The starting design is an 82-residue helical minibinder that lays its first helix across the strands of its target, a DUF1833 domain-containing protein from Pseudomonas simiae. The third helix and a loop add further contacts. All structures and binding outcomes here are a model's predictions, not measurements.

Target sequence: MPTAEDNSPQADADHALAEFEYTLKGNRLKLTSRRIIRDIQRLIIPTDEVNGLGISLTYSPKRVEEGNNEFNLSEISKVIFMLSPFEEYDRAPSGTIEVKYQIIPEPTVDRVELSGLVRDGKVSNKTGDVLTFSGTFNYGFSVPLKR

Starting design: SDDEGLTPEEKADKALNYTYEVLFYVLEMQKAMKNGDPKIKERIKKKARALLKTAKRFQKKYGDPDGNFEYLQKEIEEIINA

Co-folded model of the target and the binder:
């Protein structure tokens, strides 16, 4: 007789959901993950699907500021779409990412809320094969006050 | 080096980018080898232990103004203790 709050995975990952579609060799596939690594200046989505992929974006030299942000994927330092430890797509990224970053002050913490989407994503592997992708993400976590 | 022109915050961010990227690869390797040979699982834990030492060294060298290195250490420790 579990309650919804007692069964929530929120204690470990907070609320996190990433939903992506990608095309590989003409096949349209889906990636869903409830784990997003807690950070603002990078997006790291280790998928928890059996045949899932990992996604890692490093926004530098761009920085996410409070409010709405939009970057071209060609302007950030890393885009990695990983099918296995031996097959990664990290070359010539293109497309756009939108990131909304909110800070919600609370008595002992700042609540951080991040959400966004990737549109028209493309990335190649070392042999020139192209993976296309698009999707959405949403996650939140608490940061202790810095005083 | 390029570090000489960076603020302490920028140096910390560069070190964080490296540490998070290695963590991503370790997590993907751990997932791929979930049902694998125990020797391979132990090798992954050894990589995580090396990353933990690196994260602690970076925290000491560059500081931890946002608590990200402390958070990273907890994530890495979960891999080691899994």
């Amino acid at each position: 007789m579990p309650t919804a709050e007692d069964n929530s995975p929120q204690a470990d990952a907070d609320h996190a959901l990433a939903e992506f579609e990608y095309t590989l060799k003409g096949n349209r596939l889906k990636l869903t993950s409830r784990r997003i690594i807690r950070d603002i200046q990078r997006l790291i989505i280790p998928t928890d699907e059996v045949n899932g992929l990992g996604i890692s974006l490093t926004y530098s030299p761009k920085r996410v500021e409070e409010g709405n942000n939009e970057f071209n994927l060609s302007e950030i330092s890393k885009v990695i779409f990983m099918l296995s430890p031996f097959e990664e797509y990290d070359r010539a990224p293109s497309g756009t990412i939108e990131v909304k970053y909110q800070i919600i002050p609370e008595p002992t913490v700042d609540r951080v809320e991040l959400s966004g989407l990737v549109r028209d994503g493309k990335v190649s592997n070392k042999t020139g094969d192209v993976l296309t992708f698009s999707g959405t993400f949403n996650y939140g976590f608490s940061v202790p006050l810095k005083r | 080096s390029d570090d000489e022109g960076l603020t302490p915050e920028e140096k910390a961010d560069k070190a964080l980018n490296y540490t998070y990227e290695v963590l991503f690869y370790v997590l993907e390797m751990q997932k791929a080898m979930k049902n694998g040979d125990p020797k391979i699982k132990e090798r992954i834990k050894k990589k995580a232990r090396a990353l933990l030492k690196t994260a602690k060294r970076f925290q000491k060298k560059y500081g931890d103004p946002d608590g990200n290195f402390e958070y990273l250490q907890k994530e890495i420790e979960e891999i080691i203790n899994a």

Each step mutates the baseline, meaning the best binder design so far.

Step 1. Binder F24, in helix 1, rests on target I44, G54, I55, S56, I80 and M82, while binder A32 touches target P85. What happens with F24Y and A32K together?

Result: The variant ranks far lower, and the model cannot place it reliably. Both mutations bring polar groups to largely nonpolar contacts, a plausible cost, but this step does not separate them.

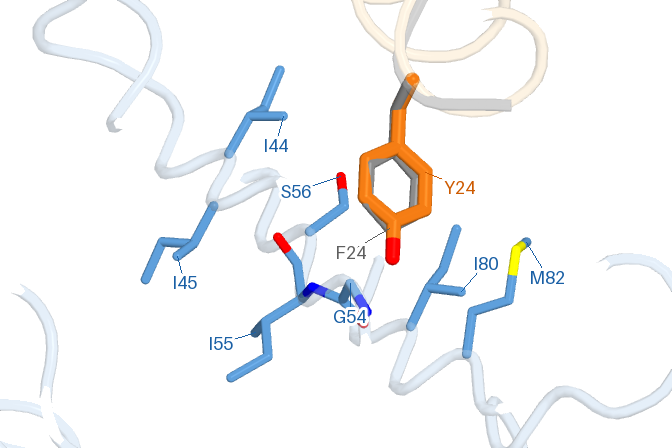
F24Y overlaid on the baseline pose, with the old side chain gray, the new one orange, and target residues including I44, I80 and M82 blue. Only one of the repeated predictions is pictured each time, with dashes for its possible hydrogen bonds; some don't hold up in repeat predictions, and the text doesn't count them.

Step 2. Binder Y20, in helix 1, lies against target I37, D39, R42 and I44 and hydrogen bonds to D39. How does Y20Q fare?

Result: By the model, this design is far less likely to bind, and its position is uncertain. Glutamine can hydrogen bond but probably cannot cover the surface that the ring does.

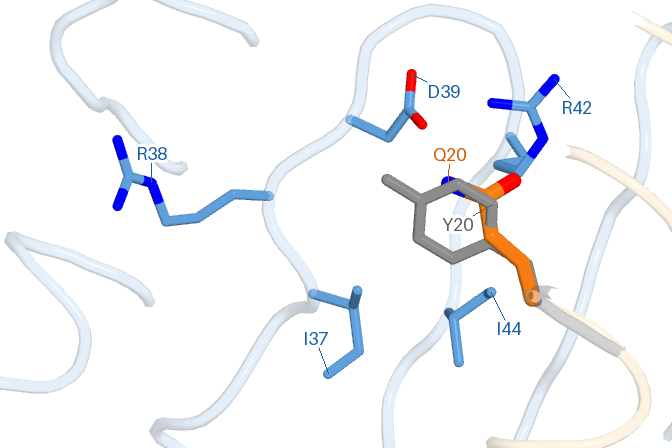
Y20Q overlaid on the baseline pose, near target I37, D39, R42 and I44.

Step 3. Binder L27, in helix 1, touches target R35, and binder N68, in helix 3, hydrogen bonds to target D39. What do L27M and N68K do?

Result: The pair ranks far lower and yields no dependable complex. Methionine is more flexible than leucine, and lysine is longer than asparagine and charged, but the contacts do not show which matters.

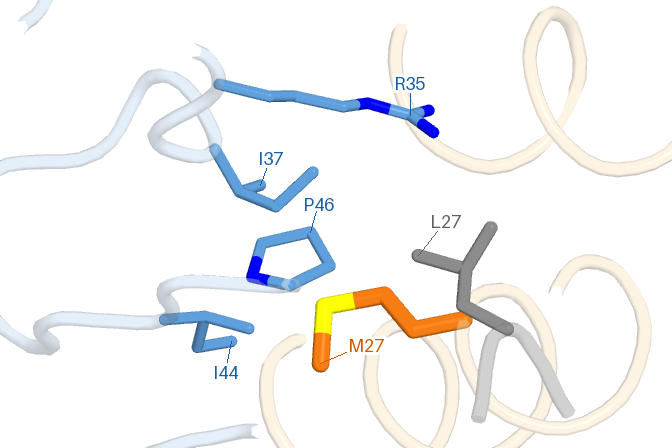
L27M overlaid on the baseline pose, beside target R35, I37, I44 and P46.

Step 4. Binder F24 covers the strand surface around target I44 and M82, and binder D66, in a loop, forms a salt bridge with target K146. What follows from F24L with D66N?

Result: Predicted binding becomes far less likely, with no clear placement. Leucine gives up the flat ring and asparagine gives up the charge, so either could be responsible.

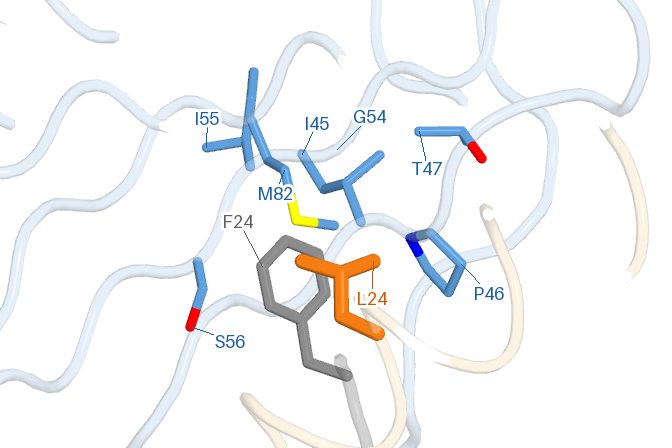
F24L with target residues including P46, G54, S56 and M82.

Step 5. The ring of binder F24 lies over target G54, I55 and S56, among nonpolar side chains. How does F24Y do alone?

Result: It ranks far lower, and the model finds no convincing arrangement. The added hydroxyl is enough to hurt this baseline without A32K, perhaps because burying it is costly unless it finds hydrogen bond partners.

══════

WHAT YOU ARE ASKED TO DO
An exact, word-for-word version of the material is required, free of pictures.

EXERCISE ANSWER
The starting design is an 82-residue helical minibinder that lays its first helix across the strands of its target, a DUF1833 domain-containing protein from Pseudomonas simiae. The third helix and a loop add further contacts. All structures and binding outcomes here are a model's predictions, not measurements.

Target sequence: MPTAEDNSPQADADHALAEFEYTLKGNRLKLTSRRIIRDIQRLIIPTDEVNGLGISLTYSPKRVEEGNNEFNLSEISKVIFMLSPFEEYDRAPSGTIEVKYQIIPEPTVDRVELSGLVRDGKVSNKTGDVLTFSGTFNYGFSVPLKR

Starting design: SDDEGLTPEEKADKALNYTYEVLFYVLEMQKAMKNGDPKIKERIKKKARALLKTAKRFQKKYGDPDGNFEYLQKEIEEIINA

Co-folded model of the target and the binder:
């Protein structure tokens, strides 16, 4: 007789959901993950699907500021779409990412809320094969006050 | 080096980018080898232990103004203790 709050995975990952579609060799596939690594200046989505992929974006030299942000994927330092430890797509990224970053002050913490989407994503592997992708993400976590 | 022109915050961010990227690869390797040979699982834990030492060294060298290195250490420790 579990309650919804007692069964929530929120204690470990907070609320996190990433939903992506990608095309590989003409096949349209889906990636869903409830784990997003807690950070603002990078997006790291280790998928928890059996045949899932990992996604890692490093926004530098761009920085996410409070409010709405939009970057071209060609302007950030890393885009990695990983099918296995031996097959990664990290070359010539293109497309756009939108990131909304909110800070919600609370008595002992700042609540951080991040959400966004990737549109028209493309990335190649070392042999020139192209993976296309698009999707959405949403996650939140608490940061202790810095005083 | 390029570090000489960076603020302490920028140096910390560069070190964080490296540490998070290695963590991503370790997590993907751990997932791929979930049902694998125990020797391979132990090798992954050894990589995580090396990353933990690196994260602690970076925290000491560059500081931890946002608590990200402390958070990273907890994530890495979960891999080691899994």
């Amino acid at each position: 007789m579990p309650t919804a709050e007692d069964n929530s995975p929120q204690a470990d990952a907070d609320h996190a959901l990433a939903e992506f579609e990608y095309t590989l060799k003409g096949n349209r596939l889906k990636l869903t993950s409830r784990r997003i690594i807690r950070d603002i200046q990078r997006l790291i989505i280790p998928t928890d699907e059996v045949n899932g992929l990992g996604i890692s974006l490093t926004y530098s030299p761009k920085r996410v500021e409070e409010g709405n942000n939009e970057f071209n994927l060609s302007e950030i330092s890393k885009v990695i779409f990983m099918l296995s430890p031996f097959e990664e797509y990290d070359r010539a990224p293109s497309g756009t990412i939108e990131v909304k970053y909110q800070i919600i002050p609370e008595p002992t913490v700042d609540r951080v809320e991040l959400s966004g989407l990737v549109r028209d994503g493309k990335v190649s592997n070392k042999t020139g094969d192209v993976l296309t992708f698009s999707g959405t993400f949403n996650y939140g976590f608490s940061v202790p006050l810095k005083r | 080096s390029d570090d000489e022109g960076l603020t302490p915050e920028e140096k910390a961010d560069k070190a964080l980018n490296y540490t998070y990227e290695v963590l991503f690869y370790v997590l993907e390797m751990q997932k791929a080898m979930k049902n694998g040979d125990p020797k391979i699982k132990e090798r992954i834990k050894k990589k995580a232990r090396a990353l933990l030492k690196t994260a602690k060294r970076f925290q000491k060298k560059y500081g931890d103004p946002d608590g990200n290195f402390e958070y990273l250490q907890k994530e890495i420790e979960e891999i080691i203790n899994a």

Each step mutates the baseline, meaning the best binder design so far.

Step 1. Binder F24, in helix 1, rests on target I44, G54, I55, S56, I80 and M82, while binder A32 touches target P85. What happens with F24Y and A32K together?

Result: The variant ranks far lower, and the model cannot place it reliably. Both mutations bring polar groups to largely nonpolar contacts, a plausible cost, but this step does not separate them.

F24Y overlaid on the baseline pose, with the old side chain gray, the new one orange, and target residues including I44, I80 and M82 blue. Only one of the repeated predictions is pictured each time, with dashes for its possible hydrogen bonds; some don't hold up in repeat predictions, and the text doesn't count them.

Step 2. Binder Y20, in helix 1, lies against target I37, D39, R42 and I44 and hydrogen bonds to D39. How does Y20Q fare?

Result: By the model, this design is far less likely to bind, and its position is uncertain. Glutamine can hydrogen bond but probably cannot cover the surface that the ring does.

Y20Q overlaid on the baseline pose, near target I37, D39, R42 and I44.

Step 3. Binder L27, in helix 1, touches target R35, and binder N68, in helix 3, hydrogen bonds to target D39. What do L27M and N68K do?

Result: The pair ranks far lower and yields no dependable complex. Methionine is more flexible than leucine, and lysine is longer than asparagine and charged, but the contacts do not show which matters.

L27M overlaid on the baseline pose, beside target R35, I37, I44 and P46.

Step 4. Binder F24 covers the strand surface around target I44 and M82, and binder D66, in a loop, forms a salt bridge with target K146. What follows from F24L with D66N?

Result: Predicted binding becomes far less likely, with no clear placement. Leucine gives up the flat ring and asparagine gives up the charge, so either could be responsible.

F24L with target residues including P46, G54, S56 and M82.

Step 5. The ring of binder F24 lies over target G54, I55 and S56, among nonpolar side chains. How does F24Y do alone?

Result: It ranks far lower, and the model finds no convincing arrangement. The added hydroxyl is enough to hurt this baseline without A32K, perhaps because burying it is costly unless it finds hydrogen bond partners.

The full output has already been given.